━━ Dataset records

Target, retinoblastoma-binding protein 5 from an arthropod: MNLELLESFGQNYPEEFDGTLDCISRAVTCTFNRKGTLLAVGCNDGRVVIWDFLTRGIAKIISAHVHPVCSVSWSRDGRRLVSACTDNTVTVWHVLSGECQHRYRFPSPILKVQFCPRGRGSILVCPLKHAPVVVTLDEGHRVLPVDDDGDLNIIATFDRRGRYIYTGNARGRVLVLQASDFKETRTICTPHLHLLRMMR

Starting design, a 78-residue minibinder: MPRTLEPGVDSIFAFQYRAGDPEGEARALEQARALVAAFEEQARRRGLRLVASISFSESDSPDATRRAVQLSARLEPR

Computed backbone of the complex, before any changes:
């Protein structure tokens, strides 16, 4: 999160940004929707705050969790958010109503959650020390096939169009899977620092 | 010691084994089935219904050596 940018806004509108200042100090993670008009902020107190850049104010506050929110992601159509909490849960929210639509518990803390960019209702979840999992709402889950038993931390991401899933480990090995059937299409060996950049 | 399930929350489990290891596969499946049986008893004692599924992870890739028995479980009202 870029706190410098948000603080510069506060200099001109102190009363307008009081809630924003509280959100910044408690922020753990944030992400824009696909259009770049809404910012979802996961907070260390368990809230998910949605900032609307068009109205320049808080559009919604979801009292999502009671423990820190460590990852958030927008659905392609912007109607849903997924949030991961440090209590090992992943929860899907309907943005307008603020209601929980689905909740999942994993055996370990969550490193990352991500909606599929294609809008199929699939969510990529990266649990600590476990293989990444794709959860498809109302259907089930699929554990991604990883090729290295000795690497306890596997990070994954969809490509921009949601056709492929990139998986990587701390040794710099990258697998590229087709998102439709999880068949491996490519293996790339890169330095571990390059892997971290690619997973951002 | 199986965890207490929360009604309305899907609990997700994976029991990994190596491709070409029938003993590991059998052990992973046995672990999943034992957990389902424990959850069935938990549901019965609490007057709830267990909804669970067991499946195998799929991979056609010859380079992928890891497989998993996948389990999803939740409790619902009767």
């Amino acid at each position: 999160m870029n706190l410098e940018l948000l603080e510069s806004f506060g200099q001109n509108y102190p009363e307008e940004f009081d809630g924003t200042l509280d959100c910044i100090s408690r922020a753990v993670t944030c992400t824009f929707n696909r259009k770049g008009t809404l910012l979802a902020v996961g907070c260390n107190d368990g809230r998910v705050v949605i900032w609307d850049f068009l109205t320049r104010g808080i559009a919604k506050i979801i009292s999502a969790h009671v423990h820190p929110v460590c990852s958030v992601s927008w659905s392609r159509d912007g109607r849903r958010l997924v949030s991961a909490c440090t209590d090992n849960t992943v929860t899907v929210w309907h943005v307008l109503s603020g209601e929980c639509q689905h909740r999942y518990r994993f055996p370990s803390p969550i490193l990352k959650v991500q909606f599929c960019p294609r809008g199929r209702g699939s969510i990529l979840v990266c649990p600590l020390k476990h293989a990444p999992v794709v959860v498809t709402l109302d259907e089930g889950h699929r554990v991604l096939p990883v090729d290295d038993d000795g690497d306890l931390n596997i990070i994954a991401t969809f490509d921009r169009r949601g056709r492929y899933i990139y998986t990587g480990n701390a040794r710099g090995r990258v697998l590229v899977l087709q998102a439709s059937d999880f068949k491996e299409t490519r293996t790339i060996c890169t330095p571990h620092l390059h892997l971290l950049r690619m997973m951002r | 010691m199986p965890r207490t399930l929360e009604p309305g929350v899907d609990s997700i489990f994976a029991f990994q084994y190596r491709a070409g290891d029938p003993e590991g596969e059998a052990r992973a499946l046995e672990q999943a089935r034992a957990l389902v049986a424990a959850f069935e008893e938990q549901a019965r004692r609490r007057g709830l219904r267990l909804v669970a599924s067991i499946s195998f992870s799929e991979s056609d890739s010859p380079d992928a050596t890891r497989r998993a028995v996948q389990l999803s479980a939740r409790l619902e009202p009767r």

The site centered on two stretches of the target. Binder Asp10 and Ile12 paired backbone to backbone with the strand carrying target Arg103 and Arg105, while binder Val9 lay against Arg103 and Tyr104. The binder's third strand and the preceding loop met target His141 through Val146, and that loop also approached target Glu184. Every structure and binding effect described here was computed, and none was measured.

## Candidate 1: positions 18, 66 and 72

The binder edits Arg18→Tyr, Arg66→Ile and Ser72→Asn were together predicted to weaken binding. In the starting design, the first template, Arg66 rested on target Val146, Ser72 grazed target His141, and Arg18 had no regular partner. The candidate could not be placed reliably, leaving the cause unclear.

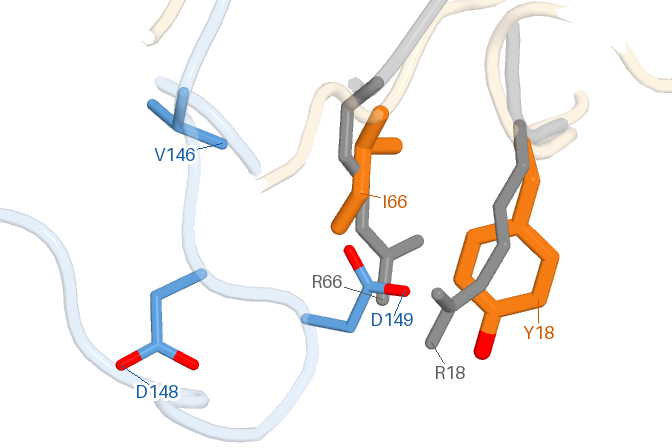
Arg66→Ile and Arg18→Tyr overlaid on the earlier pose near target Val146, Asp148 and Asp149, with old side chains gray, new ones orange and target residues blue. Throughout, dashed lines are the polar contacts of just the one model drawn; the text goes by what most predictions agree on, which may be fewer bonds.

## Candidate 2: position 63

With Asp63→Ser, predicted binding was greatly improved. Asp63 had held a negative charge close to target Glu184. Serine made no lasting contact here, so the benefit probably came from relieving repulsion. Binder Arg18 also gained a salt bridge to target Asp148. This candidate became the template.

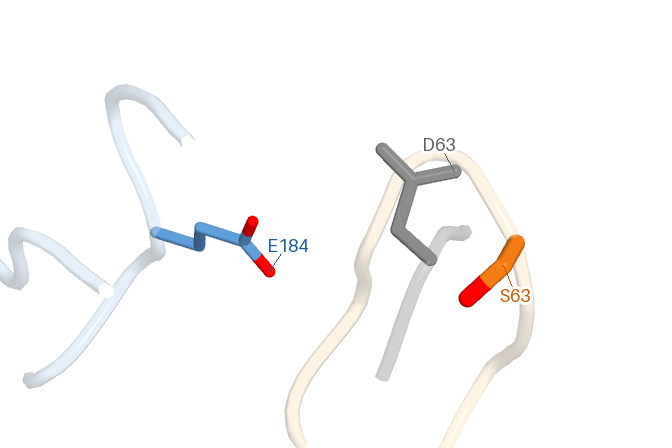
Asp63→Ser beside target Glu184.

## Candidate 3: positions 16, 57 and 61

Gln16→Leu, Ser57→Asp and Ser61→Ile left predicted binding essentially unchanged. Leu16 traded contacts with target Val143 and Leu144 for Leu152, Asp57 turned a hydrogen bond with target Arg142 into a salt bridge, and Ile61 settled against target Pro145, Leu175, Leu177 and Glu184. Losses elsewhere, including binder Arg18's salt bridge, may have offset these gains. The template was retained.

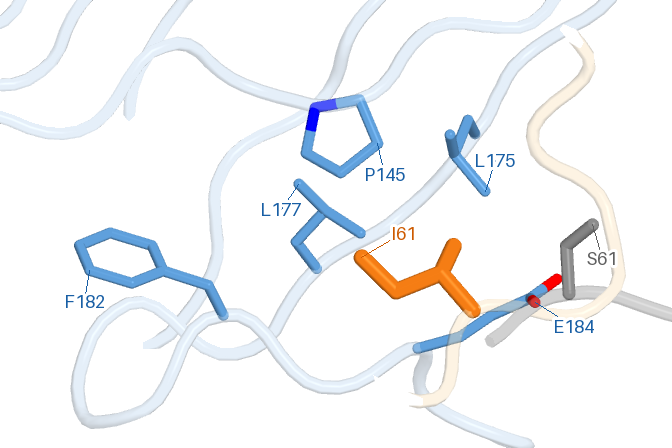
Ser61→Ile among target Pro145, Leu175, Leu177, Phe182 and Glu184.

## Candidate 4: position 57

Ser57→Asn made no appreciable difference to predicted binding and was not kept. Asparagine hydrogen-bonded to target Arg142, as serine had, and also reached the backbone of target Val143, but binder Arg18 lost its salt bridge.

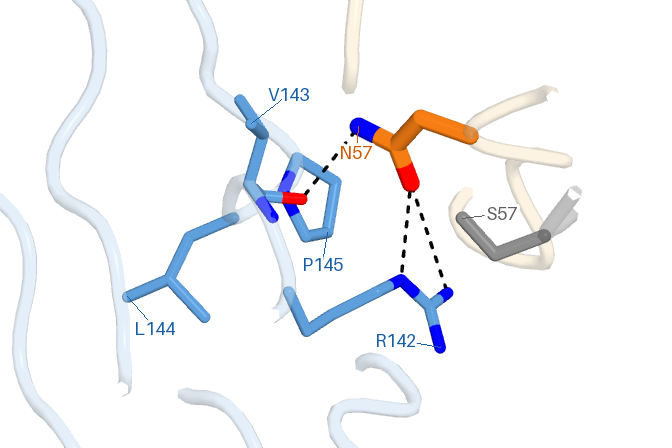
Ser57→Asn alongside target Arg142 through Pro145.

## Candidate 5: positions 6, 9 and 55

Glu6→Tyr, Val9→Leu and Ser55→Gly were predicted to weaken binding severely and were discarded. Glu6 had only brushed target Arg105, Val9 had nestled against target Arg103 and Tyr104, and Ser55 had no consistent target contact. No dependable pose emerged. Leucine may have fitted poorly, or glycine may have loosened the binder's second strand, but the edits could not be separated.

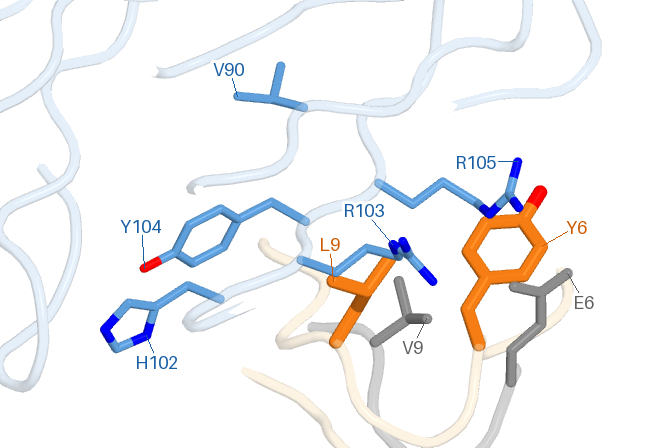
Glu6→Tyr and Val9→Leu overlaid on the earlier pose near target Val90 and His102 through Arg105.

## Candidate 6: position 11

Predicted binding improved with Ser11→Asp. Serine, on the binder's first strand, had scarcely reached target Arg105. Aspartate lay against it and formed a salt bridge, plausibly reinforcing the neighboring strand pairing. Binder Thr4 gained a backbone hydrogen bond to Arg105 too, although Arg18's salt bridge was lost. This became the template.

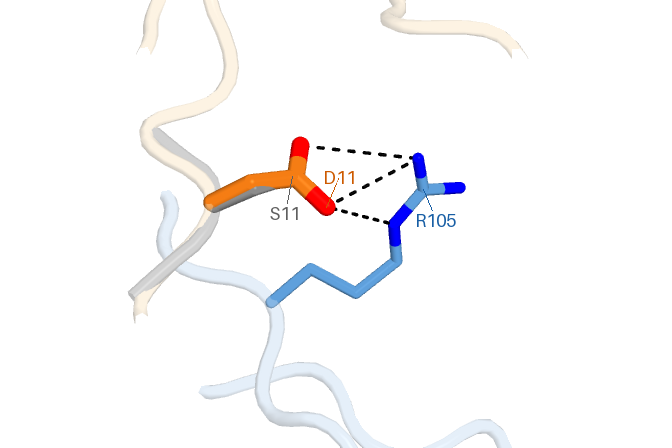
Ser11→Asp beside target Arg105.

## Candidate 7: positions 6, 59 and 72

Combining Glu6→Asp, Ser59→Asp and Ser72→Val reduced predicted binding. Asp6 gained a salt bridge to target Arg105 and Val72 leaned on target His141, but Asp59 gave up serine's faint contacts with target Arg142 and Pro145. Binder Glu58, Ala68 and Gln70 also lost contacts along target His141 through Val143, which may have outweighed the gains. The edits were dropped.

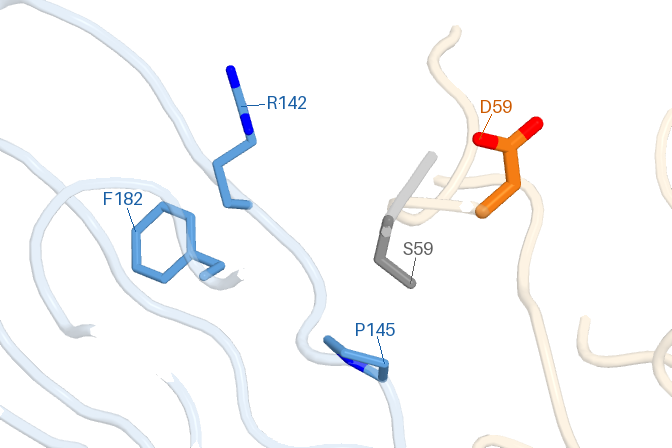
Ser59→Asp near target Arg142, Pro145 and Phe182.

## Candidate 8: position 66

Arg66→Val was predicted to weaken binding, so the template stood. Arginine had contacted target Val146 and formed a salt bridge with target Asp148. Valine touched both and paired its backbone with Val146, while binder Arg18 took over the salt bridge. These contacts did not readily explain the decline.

━━━━

From the entries above, print the lines beginning at the one with "Starting design, a" and stopping after the one with "Computed backbone of", exactly as written and with nothing else.

Starting design, a 78-residue minibinder: MPRTLEPGVDSIFAFQYRAGDPEGEARALEQARALVAAFEEQARRRGLRLVASISFSESDSPDATRRAVQLSARLEPR

Computed backbone of the complex, before any changes:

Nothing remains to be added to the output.